◆ **DATA SHOWN**:
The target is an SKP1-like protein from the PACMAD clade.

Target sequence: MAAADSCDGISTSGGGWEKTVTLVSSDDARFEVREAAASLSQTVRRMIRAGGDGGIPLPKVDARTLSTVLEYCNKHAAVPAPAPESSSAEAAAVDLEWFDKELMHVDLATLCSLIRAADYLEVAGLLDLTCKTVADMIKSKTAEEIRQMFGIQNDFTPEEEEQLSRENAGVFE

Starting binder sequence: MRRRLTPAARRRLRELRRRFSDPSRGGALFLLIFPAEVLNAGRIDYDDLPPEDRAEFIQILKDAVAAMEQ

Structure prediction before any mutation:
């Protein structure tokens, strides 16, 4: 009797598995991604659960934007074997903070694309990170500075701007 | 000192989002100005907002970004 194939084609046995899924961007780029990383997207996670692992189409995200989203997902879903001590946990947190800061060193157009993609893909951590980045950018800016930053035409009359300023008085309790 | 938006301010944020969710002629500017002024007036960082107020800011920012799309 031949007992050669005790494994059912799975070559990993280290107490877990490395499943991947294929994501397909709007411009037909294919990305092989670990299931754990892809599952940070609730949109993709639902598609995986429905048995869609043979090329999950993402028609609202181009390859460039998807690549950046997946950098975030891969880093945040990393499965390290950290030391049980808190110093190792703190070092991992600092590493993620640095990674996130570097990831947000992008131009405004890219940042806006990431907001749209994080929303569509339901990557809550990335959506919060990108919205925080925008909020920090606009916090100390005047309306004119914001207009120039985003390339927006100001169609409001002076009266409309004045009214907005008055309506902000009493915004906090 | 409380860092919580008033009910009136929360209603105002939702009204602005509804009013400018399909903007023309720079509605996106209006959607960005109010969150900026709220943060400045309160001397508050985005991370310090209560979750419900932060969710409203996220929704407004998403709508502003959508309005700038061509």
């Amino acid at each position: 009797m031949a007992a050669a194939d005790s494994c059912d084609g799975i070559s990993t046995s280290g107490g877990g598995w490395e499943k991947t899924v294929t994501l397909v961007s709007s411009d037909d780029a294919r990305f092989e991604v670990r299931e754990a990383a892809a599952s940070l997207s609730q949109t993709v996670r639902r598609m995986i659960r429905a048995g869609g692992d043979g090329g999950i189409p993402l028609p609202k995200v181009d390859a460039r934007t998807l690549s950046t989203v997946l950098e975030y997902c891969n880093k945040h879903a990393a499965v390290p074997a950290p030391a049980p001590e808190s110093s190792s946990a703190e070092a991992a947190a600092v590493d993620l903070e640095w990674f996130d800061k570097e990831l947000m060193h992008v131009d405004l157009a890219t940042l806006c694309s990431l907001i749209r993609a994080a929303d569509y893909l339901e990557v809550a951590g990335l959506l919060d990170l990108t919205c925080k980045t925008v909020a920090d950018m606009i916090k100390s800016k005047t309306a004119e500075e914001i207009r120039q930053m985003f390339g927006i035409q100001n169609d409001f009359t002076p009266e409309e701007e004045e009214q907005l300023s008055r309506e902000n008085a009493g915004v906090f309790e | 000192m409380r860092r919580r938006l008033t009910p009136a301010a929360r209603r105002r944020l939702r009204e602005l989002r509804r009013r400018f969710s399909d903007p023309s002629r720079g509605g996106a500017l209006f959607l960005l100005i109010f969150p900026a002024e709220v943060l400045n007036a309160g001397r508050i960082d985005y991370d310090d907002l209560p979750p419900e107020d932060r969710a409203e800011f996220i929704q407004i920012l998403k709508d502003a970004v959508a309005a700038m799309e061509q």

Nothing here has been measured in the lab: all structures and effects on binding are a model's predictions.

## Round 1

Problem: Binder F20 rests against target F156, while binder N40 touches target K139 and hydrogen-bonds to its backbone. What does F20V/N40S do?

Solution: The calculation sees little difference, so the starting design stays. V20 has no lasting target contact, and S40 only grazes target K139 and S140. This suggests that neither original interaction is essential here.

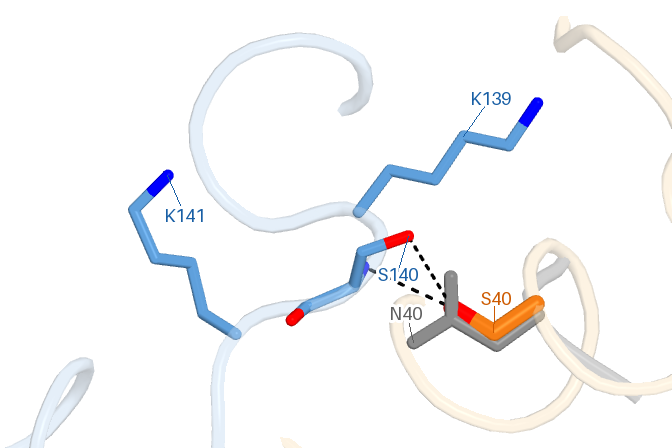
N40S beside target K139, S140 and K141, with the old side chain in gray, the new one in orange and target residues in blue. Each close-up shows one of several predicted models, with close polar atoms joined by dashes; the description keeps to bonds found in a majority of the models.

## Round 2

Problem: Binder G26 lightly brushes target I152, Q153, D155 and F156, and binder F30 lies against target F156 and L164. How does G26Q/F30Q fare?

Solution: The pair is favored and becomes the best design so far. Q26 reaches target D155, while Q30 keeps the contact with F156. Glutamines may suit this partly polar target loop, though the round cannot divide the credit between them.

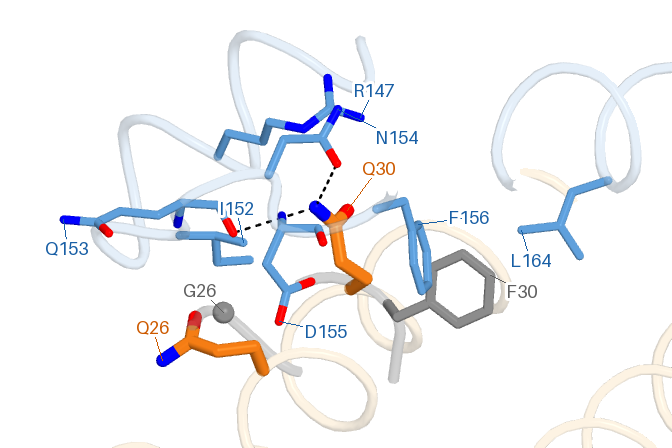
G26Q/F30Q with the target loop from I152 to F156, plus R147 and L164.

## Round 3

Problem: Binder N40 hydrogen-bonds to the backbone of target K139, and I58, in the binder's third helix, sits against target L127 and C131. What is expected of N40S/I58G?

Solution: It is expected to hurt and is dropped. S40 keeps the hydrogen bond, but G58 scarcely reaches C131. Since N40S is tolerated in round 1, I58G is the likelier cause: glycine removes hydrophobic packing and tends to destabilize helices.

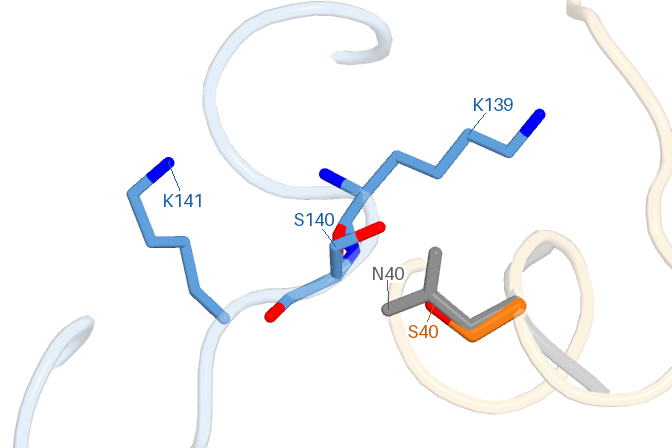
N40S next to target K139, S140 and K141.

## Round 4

◆ **INSTRUCTIONS TO FOLLOW**:
Return the opening line of the data and every line after it through the line containing "Structure prediction before", please, exactly as written and with nothing added.

◆ **OUTPUT OF THE EXERCISE**:
The target is an SKP1-like protein from the PACMAD clade.

Target sequence: MAAADSCDGISTSGGGWEKTVTLVSSDDARFEVREAAASLSQTVRRMIRAGGDGGIPLPKVDARTLSTVLEYCNKHAAVPAPAPESSSAEAAAVDLEWFDKELMHVDLATLCSLIRAADYLEVAGLLDLTCKTVADMIKSKTAEEIRQMFGIQNDFTPEEEEQLSRENAGVFE

Starting binder sequence: MRRRLTPAARRRLRELRRRFSDPSRGGALFLLIFPAEVLNAGRIDYDDLPPEDRAEFIQILKDAVAAMEQ

Structure prediction before any mutation:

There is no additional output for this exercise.